Start of DATA FOR THIS TASK

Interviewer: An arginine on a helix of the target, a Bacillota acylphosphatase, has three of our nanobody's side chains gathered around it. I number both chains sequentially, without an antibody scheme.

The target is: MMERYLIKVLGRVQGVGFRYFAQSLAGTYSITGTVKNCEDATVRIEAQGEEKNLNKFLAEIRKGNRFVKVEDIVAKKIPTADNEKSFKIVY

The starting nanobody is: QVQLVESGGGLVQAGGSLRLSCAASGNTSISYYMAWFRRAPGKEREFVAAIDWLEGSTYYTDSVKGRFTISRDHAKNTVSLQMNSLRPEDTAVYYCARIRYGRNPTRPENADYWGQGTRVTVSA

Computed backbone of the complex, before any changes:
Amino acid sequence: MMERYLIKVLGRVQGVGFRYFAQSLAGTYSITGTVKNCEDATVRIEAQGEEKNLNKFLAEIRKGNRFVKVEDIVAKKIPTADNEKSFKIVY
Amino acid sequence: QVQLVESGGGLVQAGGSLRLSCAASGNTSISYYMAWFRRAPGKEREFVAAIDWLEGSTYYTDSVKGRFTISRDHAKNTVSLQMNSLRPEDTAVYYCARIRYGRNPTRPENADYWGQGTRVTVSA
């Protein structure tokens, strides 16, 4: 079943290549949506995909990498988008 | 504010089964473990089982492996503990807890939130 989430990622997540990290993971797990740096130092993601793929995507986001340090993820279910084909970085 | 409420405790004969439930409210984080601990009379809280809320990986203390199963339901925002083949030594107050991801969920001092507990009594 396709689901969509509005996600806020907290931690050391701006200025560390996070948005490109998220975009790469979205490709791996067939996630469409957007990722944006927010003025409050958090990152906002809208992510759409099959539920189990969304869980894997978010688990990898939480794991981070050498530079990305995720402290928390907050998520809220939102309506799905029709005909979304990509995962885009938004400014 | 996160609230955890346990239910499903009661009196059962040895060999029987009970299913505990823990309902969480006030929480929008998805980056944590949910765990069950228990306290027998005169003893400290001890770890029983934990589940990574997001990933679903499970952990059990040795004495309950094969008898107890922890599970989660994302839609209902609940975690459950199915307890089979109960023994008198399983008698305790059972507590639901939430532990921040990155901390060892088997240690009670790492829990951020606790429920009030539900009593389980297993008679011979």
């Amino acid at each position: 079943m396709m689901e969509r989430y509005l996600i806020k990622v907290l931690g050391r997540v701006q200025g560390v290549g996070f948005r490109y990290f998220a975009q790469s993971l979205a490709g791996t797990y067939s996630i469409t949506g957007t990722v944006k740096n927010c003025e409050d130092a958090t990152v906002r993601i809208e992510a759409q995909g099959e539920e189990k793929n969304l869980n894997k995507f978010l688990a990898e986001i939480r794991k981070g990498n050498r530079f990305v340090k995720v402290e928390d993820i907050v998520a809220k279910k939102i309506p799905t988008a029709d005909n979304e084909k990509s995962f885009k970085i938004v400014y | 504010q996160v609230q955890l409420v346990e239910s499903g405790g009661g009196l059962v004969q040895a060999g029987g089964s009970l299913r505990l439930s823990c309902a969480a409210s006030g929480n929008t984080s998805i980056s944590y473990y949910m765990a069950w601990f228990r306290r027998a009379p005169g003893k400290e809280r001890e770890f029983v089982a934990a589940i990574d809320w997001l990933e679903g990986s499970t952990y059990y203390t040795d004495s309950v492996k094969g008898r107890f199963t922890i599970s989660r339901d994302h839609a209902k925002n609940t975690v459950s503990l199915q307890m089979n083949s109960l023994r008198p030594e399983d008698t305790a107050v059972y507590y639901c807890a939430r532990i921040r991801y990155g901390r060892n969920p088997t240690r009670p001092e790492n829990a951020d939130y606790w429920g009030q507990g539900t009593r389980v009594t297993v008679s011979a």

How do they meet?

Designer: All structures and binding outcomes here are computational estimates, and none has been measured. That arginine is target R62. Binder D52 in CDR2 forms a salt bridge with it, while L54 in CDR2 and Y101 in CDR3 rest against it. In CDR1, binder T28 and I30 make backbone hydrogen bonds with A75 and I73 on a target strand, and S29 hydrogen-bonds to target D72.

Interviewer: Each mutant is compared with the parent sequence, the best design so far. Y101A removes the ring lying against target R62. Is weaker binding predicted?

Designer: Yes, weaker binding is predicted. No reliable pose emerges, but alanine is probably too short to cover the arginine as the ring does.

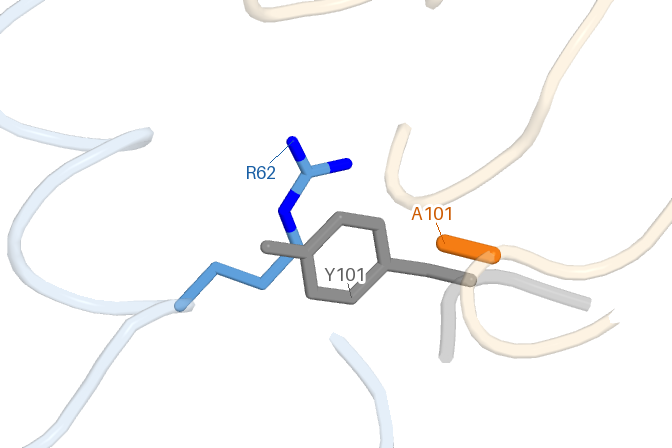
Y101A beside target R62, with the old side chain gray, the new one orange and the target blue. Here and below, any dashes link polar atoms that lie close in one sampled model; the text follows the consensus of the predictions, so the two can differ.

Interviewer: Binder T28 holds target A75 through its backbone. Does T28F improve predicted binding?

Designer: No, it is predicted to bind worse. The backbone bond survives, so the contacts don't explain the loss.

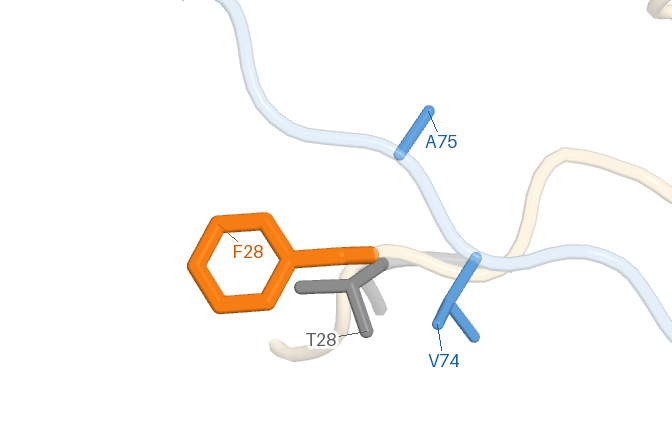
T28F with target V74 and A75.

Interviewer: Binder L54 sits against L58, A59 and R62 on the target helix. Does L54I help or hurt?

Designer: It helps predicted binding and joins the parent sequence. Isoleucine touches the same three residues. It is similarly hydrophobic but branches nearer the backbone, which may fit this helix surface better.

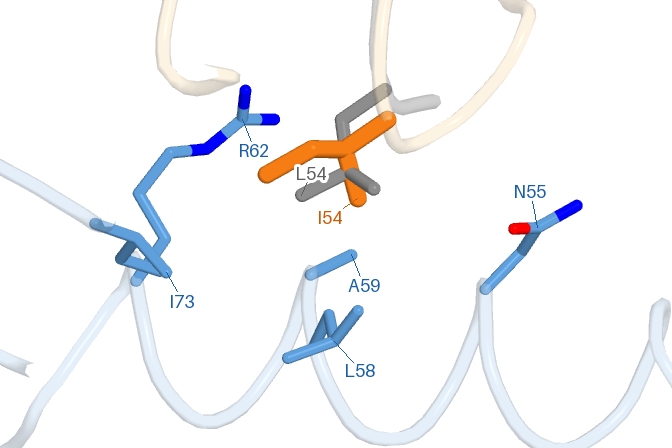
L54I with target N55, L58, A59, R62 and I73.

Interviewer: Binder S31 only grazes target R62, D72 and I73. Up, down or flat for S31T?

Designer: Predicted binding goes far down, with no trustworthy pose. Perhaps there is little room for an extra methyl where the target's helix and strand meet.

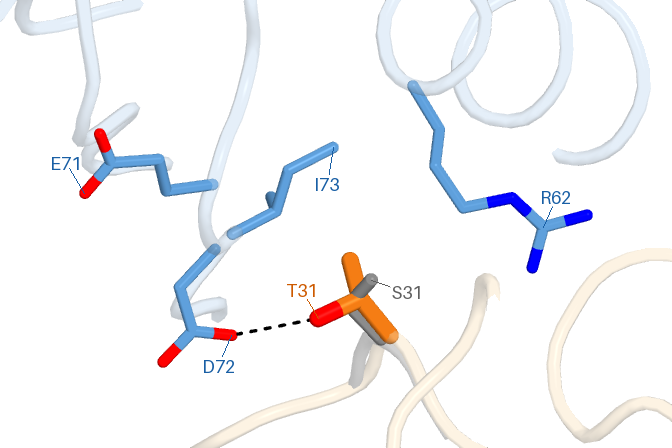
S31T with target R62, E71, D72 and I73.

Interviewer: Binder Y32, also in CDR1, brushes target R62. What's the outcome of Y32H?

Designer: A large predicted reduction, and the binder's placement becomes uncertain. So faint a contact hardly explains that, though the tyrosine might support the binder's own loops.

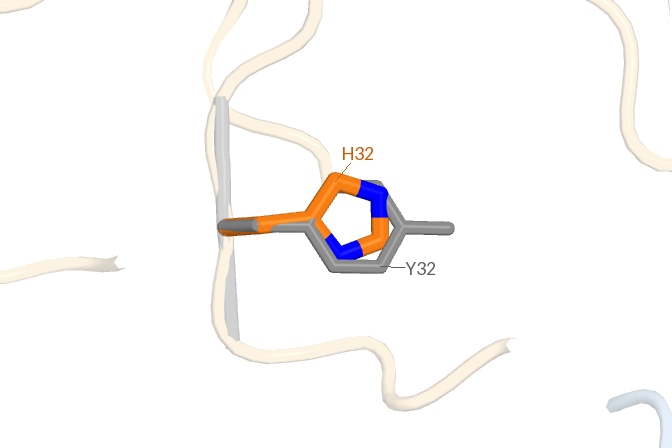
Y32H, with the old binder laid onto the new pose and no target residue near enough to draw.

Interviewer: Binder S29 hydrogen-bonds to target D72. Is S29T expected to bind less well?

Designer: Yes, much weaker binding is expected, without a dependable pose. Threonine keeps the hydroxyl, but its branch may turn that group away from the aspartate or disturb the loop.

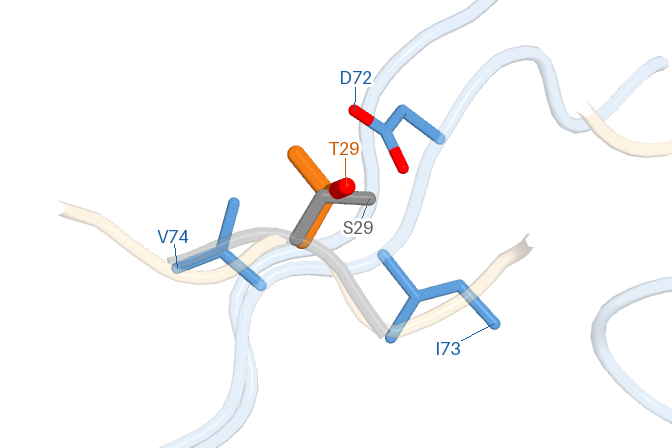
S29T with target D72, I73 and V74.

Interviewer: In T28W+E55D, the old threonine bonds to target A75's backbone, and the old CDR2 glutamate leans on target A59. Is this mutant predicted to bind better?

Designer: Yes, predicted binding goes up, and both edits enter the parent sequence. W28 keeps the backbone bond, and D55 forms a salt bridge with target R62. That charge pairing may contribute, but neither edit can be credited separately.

End of DATA FOR THIS TASK

Find each line in the listing above that contains "strand", and copy that line.

Designer: All structures and binding outcomes here are computational estimates, and none has been measured. That arginine is target R62. Binder D52 in CDR2 forms a salt bridge with it, while L54 in CDR2 and Y101 in CDR3 rest against it. In CDR1, binder T28 and I30 make backbone hydrogen bonds with A75 and I73 on a target strand, and S29 hydrogen-bonds to target D72.
Designer: Predicted binding goes far down, with no trustworthy pose. Perhaps there is little room for an extra methyl where the target's helix and strand meet.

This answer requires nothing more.